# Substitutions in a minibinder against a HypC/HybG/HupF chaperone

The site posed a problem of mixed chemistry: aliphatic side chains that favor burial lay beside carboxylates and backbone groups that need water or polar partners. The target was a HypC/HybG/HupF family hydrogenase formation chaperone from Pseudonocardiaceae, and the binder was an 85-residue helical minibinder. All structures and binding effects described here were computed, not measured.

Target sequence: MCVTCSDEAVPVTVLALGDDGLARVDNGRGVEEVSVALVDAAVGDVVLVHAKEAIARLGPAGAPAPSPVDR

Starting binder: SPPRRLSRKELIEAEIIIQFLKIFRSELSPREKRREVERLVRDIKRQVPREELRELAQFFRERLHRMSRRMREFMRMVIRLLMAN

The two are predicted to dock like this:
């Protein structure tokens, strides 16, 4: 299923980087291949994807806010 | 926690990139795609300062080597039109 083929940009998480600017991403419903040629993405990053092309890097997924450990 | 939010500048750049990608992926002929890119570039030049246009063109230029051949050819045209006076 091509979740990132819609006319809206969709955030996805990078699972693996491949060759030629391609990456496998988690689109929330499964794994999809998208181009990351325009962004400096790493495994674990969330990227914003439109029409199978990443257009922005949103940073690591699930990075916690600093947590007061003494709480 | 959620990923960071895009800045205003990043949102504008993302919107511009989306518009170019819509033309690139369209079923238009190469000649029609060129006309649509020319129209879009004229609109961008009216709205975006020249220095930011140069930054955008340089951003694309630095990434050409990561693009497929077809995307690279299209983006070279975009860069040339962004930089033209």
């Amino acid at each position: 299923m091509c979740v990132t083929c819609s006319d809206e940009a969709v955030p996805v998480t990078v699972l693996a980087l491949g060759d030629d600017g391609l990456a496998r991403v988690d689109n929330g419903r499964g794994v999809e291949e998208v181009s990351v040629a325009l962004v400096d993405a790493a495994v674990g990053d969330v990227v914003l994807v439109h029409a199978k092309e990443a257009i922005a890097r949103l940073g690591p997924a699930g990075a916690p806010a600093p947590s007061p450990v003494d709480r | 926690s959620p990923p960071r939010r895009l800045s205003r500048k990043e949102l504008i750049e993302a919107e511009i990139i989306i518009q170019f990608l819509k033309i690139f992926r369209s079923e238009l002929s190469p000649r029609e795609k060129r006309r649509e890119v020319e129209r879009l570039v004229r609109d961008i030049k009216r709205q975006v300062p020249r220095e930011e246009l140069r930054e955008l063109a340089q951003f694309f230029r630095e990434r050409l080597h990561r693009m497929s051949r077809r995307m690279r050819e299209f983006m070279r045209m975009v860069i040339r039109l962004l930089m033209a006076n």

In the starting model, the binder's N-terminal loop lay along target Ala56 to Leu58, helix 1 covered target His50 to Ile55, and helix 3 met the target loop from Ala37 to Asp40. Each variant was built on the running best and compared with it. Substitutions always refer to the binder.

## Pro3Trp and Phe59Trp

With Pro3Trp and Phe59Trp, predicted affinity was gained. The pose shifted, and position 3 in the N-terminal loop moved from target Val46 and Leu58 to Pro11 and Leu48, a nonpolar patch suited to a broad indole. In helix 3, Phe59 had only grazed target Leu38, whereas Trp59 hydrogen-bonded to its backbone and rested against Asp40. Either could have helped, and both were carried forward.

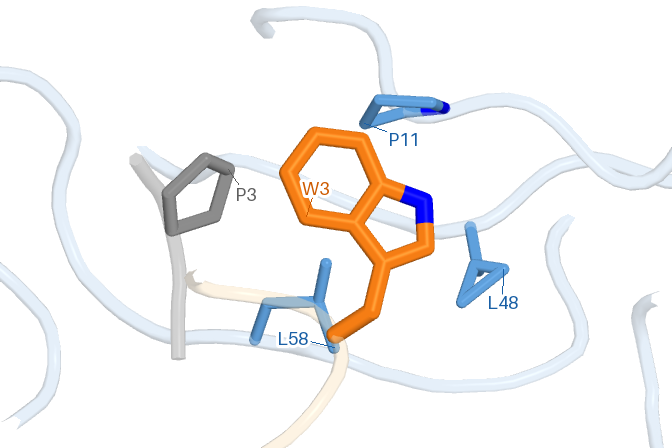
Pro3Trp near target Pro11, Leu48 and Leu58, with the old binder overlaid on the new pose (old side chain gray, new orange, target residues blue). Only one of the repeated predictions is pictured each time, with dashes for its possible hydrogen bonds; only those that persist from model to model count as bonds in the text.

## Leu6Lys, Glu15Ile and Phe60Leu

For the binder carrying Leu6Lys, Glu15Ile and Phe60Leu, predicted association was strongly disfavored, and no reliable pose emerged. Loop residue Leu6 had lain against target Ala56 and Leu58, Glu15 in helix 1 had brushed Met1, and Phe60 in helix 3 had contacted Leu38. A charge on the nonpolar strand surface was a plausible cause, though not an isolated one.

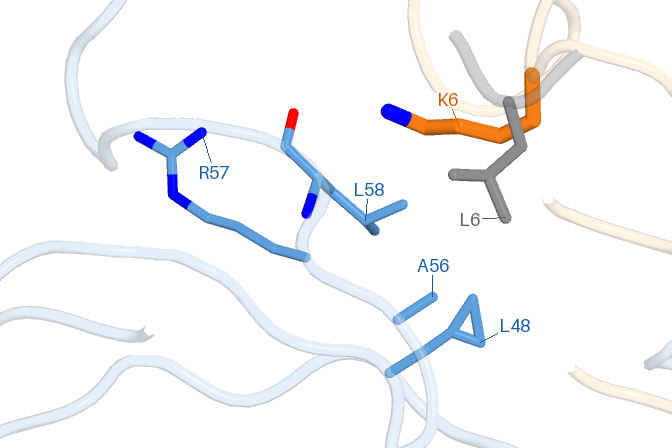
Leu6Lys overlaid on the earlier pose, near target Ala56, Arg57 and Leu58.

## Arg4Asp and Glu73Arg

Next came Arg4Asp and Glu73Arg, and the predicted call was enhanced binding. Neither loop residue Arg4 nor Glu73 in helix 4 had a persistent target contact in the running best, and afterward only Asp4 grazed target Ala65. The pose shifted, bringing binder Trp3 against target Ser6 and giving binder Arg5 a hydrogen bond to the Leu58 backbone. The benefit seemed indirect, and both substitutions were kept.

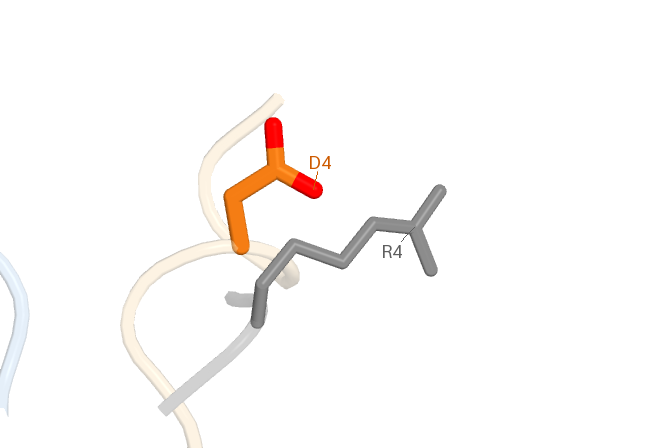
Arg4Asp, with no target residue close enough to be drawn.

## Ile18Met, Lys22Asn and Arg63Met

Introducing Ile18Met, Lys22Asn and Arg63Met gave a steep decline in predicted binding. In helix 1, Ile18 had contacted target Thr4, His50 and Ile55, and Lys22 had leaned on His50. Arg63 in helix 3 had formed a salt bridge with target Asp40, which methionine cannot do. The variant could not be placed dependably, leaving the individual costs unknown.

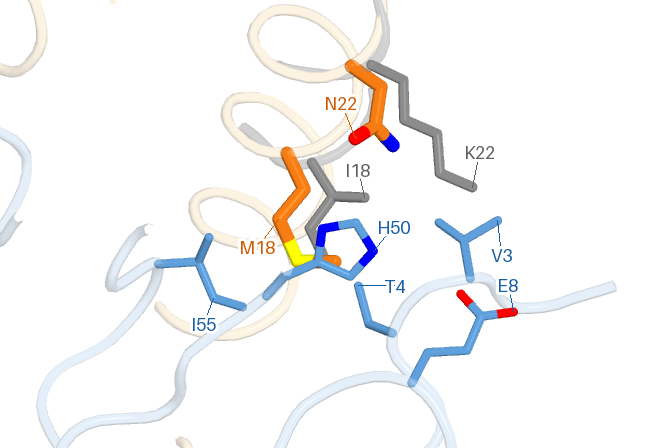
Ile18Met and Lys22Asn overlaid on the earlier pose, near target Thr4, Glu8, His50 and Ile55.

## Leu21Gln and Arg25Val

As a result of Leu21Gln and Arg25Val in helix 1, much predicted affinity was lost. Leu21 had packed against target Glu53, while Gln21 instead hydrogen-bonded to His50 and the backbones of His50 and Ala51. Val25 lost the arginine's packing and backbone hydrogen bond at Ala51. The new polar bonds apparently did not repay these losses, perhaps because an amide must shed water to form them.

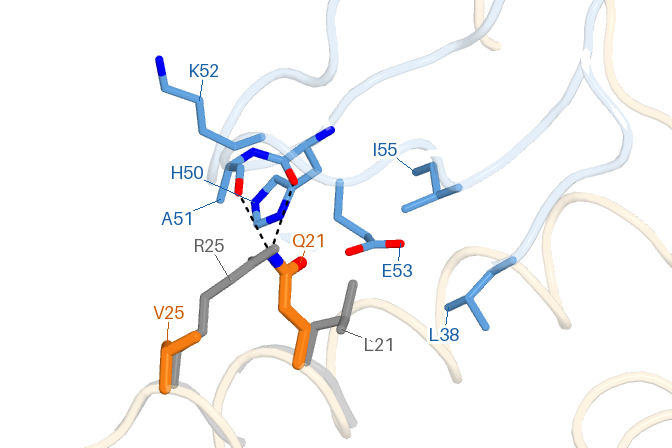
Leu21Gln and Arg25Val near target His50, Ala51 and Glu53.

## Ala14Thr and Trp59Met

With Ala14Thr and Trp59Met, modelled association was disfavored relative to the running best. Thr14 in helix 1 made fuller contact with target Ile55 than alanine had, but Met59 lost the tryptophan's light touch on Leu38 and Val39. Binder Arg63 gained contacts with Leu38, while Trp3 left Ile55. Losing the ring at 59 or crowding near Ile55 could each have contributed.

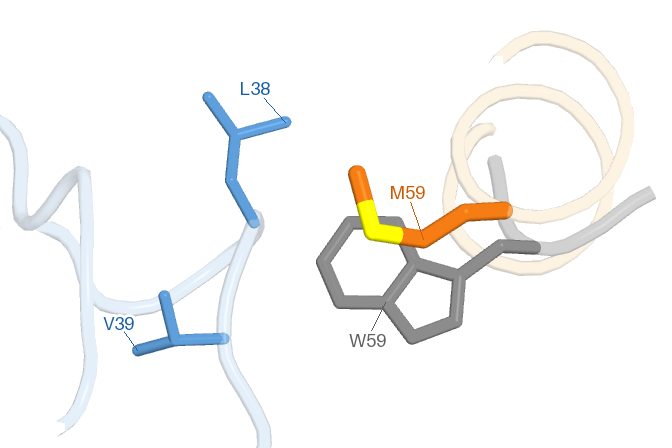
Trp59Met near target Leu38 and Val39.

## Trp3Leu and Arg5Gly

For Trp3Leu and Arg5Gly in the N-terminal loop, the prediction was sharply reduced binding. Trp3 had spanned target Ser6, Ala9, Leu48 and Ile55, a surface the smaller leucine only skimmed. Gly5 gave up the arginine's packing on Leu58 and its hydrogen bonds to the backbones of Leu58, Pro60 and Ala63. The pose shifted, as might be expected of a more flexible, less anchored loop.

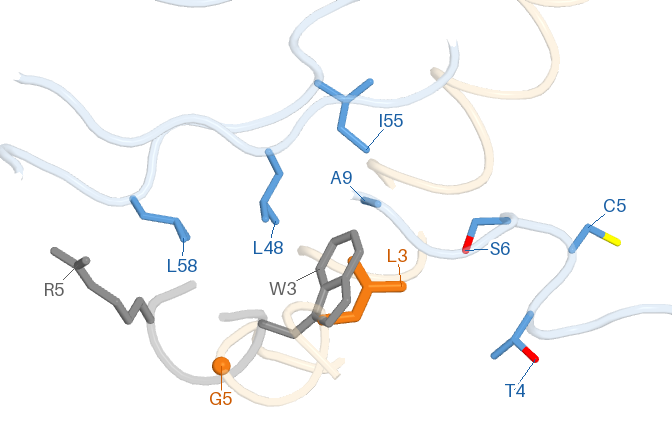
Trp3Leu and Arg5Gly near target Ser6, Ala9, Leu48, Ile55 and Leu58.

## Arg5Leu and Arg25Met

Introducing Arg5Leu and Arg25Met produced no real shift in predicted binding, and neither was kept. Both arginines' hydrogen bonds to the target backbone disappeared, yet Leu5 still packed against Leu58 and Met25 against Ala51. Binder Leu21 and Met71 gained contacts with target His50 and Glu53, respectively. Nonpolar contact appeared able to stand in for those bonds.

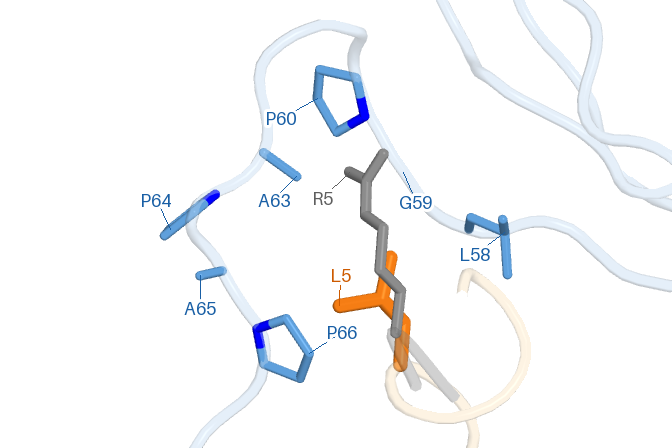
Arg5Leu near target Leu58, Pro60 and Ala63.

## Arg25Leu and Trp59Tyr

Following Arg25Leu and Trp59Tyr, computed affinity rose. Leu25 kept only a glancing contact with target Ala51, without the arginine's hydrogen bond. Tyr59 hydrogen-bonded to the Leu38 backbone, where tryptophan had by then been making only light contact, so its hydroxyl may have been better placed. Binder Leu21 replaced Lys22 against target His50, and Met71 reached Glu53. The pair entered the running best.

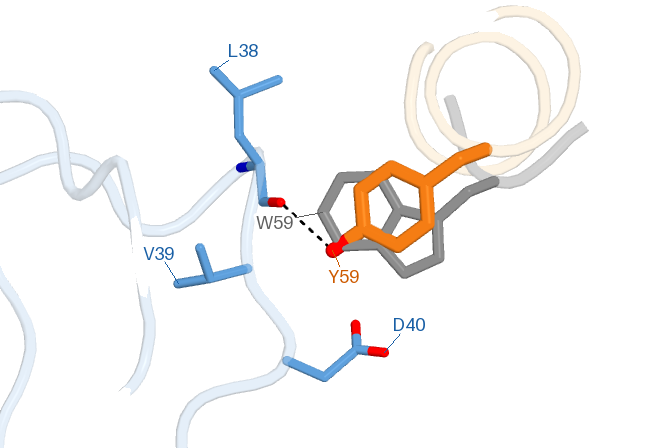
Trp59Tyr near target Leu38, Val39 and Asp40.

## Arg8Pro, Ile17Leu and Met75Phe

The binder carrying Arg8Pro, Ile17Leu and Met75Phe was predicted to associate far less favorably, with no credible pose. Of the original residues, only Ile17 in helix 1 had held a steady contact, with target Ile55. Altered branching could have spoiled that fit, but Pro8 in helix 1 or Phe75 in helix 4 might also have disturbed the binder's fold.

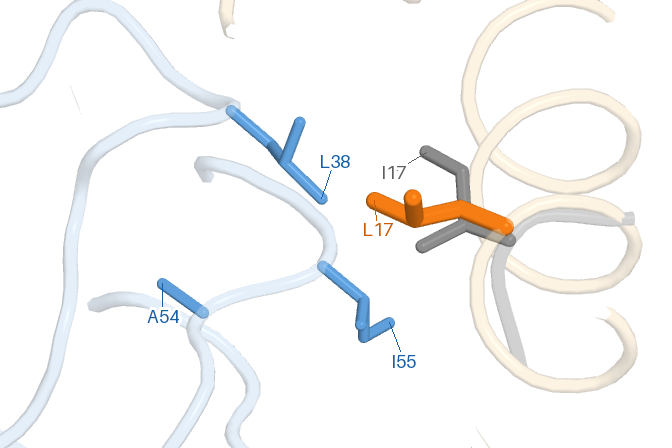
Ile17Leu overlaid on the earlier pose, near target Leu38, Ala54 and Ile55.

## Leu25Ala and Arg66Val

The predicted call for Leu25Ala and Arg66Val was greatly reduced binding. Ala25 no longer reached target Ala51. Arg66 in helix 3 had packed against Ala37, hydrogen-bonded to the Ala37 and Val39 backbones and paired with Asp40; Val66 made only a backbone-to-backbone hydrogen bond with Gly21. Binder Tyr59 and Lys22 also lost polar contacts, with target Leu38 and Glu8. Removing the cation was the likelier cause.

● What you need to do
Write out, please, the lines of the listing above from the one with "## Arg5Leu and Arg25Met" through the very last, exactly as given and with no pictures.

● Task answer
## Arg5Leu and Arg25Met

Introducing Arg5Leu and Arg25Met produced no real shift in predicted binding, and neither was kept. Both arginines' hydrogen bonds to the target backbone disappeared, yet Leu5 still packed against Leu58 and Met25 against Ala51. Binder Leu21 and Met71 gained contacts with target His50 and Glu53, respectively. Nonpolar contact appeared able to stand in for those bonds.

Arg5Leu near target Leu58, Pro60 and Ala63.

## Arg25Leu and Trp59Tyr

Following Arg25Leu and Trp59Tyr, computed affinity rose. Leu25 kept only a glancing contact with target Ala51, without the arginine's hydrogen bond. Tyr59 hydrogen-bonded to the Leu38 backbone, where tryptophan had by then been making only light contact, so its hydroxyl may have been better placed. Binder Leu21 replaced Lys22 against target His50, and Met71 reached Glu53. The pair entered the running best.

Trp59Tyr near target Leu38, Val39 and Asp40.

## Arg8Pro, Ile17Leu and Met75Phe

The binder carrying Arg8Pro, Ile17Leu and Met75Phe was predicted to associate far less favorably, with no credible pose. Of the original residues, only Ile17 in helix 1 had held a steady contact, with target Ile55. Altered branching could have spoiled that fit, but Pro8 in helix 1 or Phe75 in helix 4 might also have disturbed the binder's fold.

Ile17Leu overlaid on the earlier pose, near target Leu38, Ala54 and Ile55.

## Leu25Ala and Arg66Val

The predicted call for Leu25Ala and Arg66Val was greatly reduced binding. Ala25 no longer reached target Ala51. Arg66 in helix 3 had packed against Ala37, hydrogen-bonded to the Ala37 and Val39 backbones and paired with Asp40; Val66 made only a backbone-to-backbone hydrogen bond with Gly21. Binder Tyr59 and Lys22 also lost polar contacts, with target Leu38 and Glu8. Removing the cation was the likelier cause.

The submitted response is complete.